Now for some sarcasm:  Hopefully Brattleboro will do as good a job with EMS as is done with town roads, downtown safety, affordable housing, the parking garage, and so on.   : )

Comments | 10

  • Swiftian question…(Not Taylor)

    Is the proposed future EMS plan analogous to arming teachers as a solution to gun violence in classrooms?

  • A Modest EMS Proposal

    Lilliputian fires must be put out somehow.

  • The Parking Garage. . .

    is a good example of a “we-know-best” selectboard making false claims touting promised benefits, in order to steamroll over public opinion for a questionable project.
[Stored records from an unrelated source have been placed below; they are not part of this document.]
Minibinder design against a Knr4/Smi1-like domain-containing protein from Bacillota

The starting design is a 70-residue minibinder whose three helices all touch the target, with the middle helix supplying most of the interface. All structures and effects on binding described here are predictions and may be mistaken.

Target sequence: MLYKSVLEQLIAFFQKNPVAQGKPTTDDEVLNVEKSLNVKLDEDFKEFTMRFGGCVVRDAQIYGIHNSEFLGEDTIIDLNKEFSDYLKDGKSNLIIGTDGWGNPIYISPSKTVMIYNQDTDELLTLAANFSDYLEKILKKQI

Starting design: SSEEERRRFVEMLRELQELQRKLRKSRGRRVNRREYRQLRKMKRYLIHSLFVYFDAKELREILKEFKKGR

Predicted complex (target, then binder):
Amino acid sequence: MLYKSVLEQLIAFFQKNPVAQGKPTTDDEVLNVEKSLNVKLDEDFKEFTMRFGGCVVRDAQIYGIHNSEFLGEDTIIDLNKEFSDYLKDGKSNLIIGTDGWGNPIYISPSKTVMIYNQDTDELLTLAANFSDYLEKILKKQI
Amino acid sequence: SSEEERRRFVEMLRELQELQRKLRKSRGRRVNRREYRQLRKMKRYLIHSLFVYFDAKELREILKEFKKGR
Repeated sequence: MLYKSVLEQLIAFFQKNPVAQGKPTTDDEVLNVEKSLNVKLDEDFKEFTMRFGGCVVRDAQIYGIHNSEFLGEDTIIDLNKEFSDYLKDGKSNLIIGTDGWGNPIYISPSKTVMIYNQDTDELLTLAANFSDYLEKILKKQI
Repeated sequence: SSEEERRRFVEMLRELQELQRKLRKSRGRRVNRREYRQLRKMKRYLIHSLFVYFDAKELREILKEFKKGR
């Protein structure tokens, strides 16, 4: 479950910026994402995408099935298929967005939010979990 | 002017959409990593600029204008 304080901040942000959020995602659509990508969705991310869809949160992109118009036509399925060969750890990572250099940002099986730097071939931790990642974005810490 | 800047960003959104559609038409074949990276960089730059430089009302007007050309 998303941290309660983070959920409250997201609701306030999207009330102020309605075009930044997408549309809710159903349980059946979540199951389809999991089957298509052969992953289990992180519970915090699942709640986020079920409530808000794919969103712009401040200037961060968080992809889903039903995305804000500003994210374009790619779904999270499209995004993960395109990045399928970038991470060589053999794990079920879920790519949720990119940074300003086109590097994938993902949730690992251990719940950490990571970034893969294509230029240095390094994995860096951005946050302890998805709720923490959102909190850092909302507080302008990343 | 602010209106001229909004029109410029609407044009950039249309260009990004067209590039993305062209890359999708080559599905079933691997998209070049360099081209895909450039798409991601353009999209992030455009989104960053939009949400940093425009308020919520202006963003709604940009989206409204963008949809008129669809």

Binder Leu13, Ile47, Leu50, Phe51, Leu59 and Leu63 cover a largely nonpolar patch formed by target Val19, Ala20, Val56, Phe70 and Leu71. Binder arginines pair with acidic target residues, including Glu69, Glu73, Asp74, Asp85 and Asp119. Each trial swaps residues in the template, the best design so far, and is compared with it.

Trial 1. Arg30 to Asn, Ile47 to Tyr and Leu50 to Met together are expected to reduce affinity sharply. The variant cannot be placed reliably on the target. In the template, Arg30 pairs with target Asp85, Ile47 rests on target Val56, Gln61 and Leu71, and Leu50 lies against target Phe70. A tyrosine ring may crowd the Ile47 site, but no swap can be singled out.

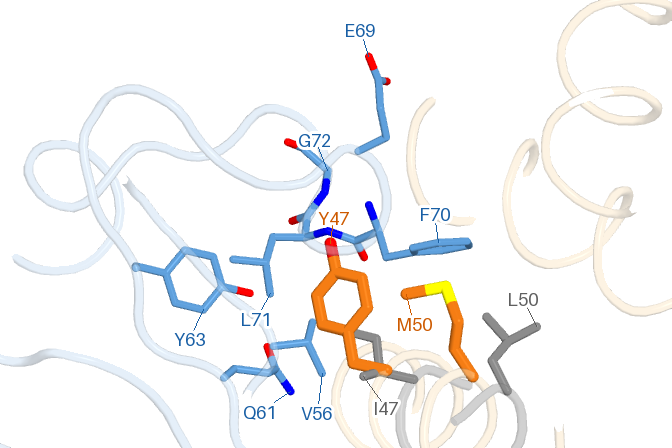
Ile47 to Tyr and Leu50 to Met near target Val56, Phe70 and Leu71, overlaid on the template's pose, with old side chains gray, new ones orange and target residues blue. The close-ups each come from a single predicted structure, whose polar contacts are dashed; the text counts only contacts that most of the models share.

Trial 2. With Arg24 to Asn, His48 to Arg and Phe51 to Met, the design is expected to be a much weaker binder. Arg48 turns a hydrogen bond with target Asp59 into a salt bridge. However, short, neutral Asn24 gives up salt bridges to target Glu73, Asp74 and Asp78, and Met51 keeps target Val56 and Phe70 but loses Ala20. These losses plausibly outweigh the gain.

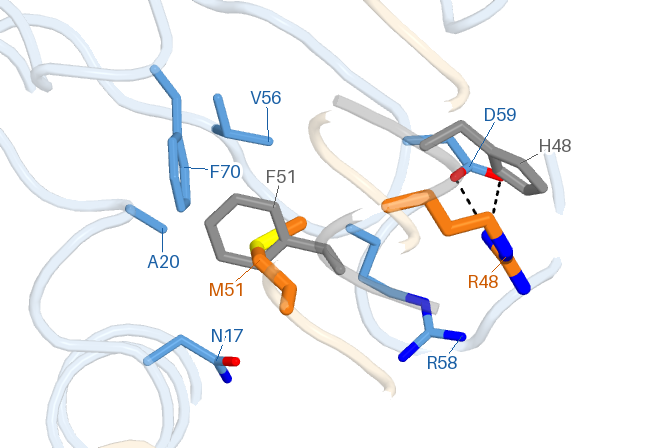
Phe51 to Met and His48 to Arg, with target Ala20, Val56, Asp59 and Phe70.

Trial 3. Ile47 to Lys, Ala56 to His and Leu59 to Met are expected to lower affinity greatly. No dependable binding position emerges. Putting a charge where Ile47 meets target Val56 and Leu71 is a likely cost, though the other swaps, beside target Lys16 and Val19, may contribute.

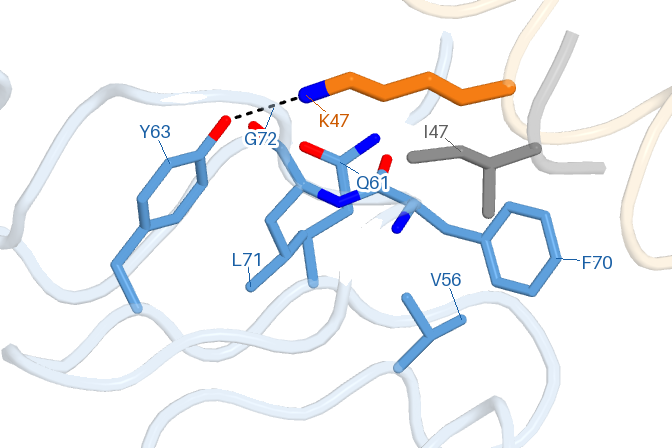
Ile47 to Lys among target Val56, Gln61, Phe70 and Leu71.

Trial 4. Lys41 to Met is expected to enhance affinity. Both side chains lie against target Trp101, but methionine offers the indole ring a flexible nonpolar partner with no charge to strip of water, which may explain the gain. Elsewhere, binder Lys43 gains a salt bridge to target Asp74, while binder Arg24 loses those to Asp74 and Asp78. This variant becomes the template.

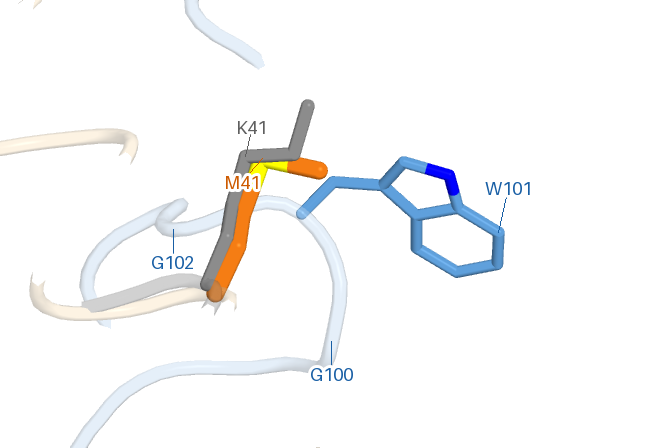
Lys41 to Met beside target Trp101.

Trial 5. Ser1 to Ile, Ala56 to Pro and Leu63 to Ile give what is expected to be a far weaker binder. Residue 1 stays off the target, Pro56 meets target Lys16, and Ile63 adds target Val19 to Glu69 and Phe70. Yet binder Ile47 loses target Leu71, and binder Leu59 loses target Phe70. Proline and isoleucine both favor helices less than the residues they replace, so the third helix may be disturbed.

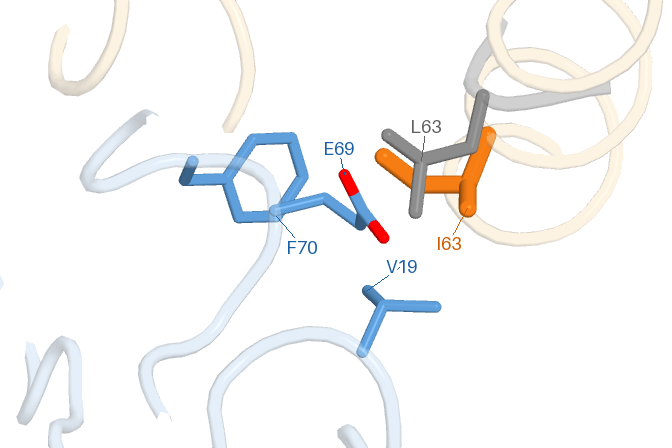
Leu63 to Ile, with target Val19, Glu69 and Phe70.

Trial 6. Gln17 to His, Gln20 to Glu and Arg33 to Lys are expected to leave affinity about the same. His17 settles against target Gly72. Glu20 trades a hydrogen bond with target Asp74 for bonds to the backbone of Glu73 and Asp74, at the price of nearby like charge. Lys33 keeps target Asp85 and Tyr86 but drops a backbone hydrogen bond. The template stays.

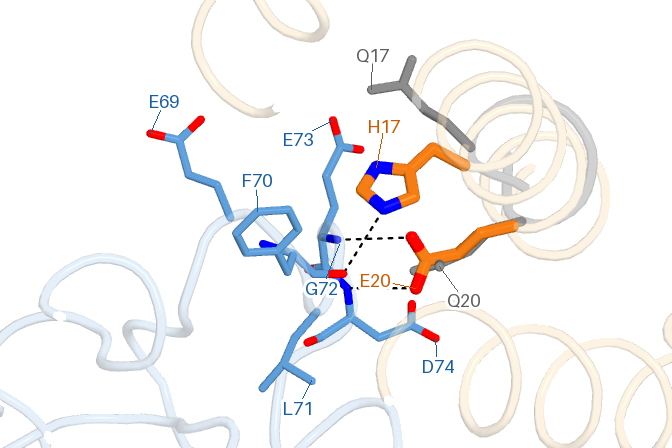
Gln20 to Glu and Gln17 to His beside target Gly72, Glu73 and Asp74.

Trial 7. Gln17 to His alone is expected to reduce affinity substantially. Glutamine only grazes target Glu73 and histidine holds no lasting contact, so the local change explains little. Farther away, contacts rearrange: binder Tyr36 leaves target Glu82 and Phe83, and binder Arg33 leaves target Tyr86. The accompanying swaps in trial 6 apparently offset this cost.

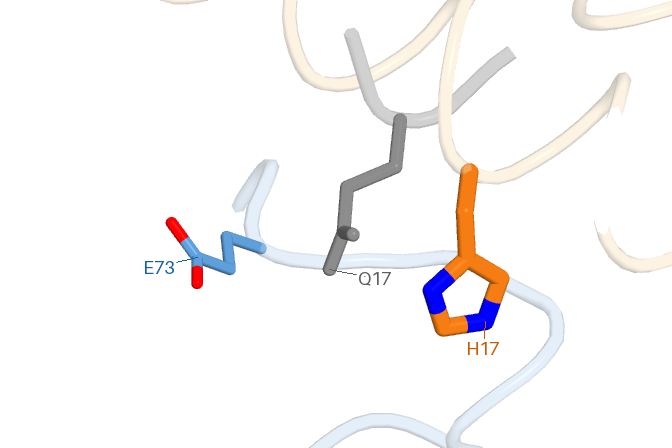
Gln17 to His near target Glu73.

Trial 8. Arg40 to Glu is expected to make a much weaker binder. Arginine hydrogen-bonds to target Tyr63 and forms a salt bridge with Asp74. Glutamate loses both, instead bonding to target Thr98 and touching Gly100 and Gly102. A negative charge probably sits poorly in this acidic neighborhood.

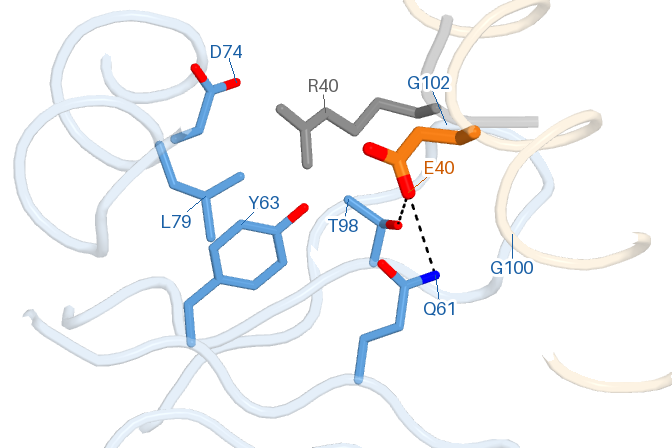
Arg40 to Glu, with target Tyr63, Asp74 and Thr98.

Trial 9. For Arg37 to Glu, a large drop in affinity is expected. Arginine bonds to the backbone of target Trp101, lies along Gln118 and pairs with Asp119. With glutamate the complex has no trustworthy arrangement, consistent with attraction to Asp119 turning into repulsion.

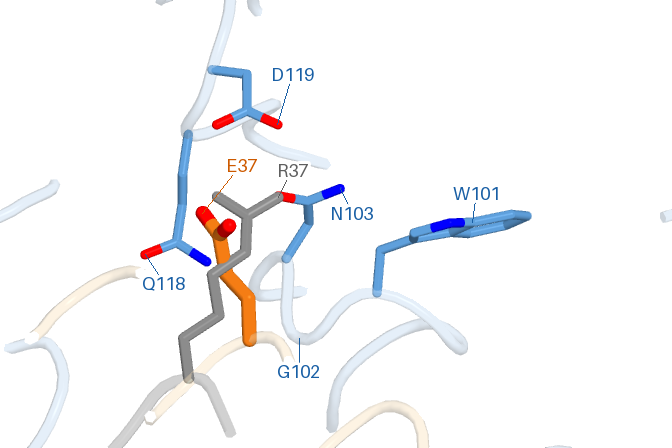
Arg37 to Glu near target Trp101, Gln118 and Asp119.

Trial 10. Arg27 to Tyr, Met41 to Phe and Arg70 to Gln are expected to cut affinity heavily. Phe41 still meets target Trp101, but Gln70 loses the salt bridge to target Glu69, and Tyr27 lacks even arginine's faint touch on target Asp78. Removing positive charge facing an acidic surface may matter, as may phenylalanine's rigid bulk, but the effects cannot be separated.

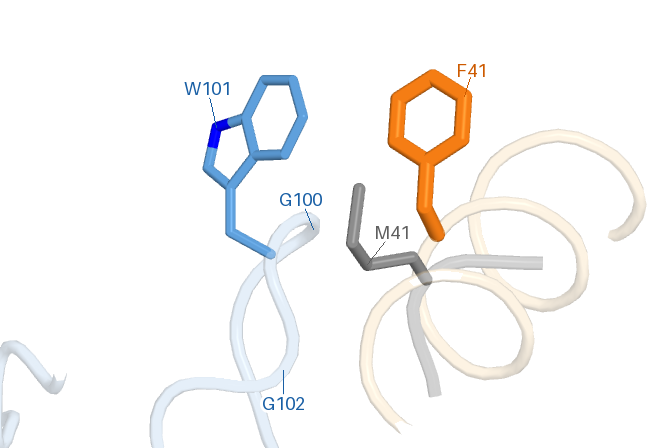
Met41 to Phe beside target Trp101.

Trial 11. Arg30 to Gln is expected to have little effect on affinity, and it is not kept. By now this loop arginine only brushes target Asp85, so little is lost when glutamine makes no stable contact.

The “we-know-best” selectmen publicly claimed that the garage would be self-supporting, even though privately they knew that maintaining the “transportation center” would absorb revenue from the Town’s, on-street parking meters.
    When the garage turned out to be a financial white elephant which failed to provide the promised benefits, these “town fathers,” in the manner of stray dogs leaving their droppings, slipped away, gone, unaccountable. Apparently, Brattleboro’s current leadership in not informed by institutional memory.

  • Oh. . . and about affordable housing:

    Rereading Grotke’s sarcastic “praise” for all the great things that Brattleboro’s “we-know-best” leaders have done I noticing that he mentioned homelessness, reminded me that a single-room-occupancy building which had housed a good number of very low income people. The Hiner Building had been one of the few places where it was possible for a person with few means to get a roof over their head.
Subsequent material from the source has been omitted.